Die Europäische Bankenaufsicht spielt Griechenlands Pleite durch.

Griechenlands Schicksal steht auf Messers Schneide. Zwar hat die Regierung dem Ministerpräsidenten Giorgios Papandreou Mitte Woche das Vertrauen ausgesprochen, doch damit sind die Probleme längst nicht gelöst. Zücken EZB, IWF und die Euroländer nicht bald erneut den Geldbeutel, ist Athen Mitte Juli definitiv Pleite. Die Auswirkungen wären dramatisch.

Unsicher ist, ob das internationale Bankensystem einen Griechen-Kollaps verkraften könnte. Unlängst warnten Experten vor Folgen wie beim Kollaps der US-Investmentbank Lehman Brothers. Auch die Europäische Bankenaufsicht (EBA) ist besorgt und hat 90 wichtige Banken beauftragt Stresstests durchzuführen. Im Szenario enthalten ist auch der Griechen-Kollaps, wie «Financial Times Deutschland» am Donnerstag meldet. In ihrer Annahme gehen die Aufsichtsbehörden von einer Wahrscheinlichkeit von 36 Prozent aus, dass die Hellenen in die Pleite schlittern.

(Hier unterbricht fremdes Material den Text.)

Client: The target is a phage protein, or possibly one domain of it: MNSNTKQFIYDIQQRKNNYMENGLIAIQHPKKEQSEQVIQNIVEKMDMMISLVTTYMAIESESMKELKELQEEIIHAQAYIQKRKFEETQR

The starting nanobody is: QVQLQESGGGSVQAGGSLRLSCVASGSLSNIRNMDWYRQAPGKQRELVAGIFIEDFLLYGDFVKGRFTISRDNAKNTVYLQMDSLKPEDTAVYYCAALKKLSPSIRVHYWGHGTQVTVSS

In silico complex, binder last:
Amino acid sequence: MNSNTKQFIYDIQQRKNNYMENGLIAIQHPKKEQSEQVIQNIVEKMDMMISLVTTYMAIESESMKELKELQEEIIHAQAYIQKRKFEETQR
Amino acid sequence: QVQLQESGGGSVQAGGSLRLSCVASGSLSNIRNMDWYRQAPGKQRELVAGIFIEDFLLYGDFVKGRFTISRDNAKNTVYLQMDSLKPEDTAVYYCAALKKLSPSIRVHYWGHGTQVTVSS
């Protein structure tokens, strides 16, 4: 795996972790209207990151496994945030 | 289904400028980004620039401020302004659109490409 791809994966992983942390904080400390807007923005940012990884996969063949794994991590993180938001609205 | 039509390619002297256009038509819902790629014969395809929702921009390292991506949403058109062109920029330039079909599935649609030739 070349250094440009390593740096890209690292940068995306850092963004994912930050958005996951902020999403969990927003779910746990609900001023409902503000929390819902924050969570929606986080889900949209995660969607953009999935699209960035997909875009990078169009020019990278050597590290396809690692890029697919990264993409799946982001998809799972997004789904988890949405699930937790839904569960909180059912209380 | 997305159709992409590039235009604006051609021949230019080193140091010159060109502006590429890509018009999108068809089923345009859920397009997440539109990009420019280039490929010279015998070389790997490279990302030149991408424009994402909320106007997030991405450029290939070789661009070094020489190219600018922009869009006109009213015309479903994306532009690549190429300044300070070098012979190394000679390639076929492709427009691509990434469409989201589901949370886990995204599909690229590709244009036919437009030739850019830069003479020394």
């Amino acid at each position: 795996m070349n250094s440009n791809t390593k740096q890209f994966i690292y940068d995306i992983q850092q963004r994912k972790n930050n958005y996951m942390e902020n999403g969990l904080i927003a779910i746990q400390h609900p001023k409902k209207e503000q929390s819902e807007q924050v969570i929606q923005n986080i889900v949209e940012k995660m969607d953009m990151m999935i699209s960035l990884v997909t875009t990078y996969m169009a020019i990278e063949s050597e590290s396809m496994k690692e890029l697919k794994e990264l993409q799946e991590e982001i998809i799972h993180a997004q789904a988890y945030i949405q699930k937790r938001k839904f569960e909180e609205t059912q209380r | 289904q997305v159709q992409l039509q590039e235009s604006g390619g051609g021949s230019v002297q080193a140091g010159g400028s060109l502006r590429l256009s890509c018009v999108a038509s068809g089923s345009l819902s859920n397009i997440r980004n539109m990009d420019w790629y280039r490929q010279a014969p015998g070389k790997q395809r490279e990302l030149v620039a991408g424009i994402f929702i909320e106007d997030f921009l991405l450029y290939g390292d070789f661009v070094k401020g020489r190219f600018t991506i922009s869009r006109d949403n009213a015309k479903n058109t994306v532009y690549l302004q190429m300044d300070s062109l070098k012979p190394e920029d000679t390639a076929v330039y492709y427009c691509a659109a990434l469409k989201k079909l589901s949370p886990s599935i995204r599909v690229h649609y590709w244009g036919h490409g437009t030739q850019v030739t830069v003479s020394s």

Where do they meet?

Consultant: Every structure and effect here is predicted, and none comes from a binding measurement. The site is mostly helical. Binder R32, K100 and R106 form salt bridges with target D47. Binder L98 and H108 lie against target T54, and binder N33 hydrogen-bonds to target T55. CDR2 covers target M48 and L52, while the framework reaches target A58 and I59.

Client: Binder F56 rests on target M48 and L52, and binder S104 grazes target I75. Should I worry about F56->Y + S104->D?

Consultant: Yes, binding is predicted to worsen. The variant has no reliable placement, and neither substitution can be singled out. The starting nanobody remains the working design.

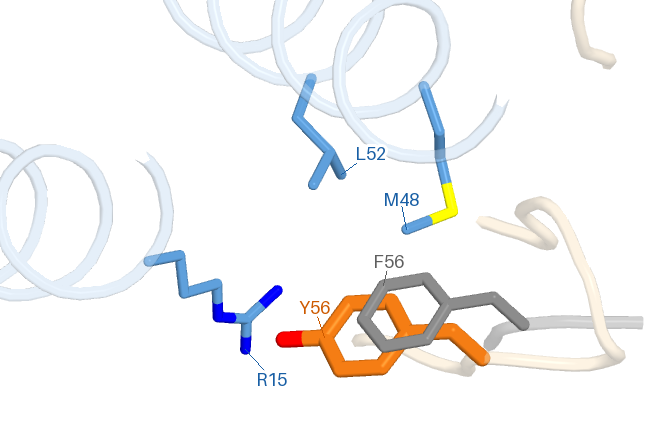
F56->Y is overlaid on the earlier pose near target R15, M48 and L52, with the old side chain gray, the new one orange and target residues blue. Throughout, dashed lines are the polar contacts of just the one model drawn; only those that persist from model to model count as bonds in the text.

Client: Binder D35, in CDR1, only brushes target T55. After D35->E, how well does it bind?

Das Test-Szenario ist politisch brisant: Denn offiziell will die EU den «Default» Athens auf jeden Fall vermeiden. Eine Pleite wäre der Tiefpunkt in der Geschichte der Europäischen Union und die Bestätigung für alle Kritiker, welche seit Jahren monieren, der Euro sei eine Fehlkonstruktion.

Eingeständnis der EU?

Den jüngsten Stresstest sieht man auch in der Bankenwelt als Eingeständnis: «Wenn eine europäische Behörde den Banken vorschreibt, einen potenziellen griechischen Bankrott in die Stresstests einzurechnen, dann gesteht die EU etwas ein, von dem sie sonst immer das Gegenteil behauptet hat», sagte Unicredit-Analyst Luis Maglanoc.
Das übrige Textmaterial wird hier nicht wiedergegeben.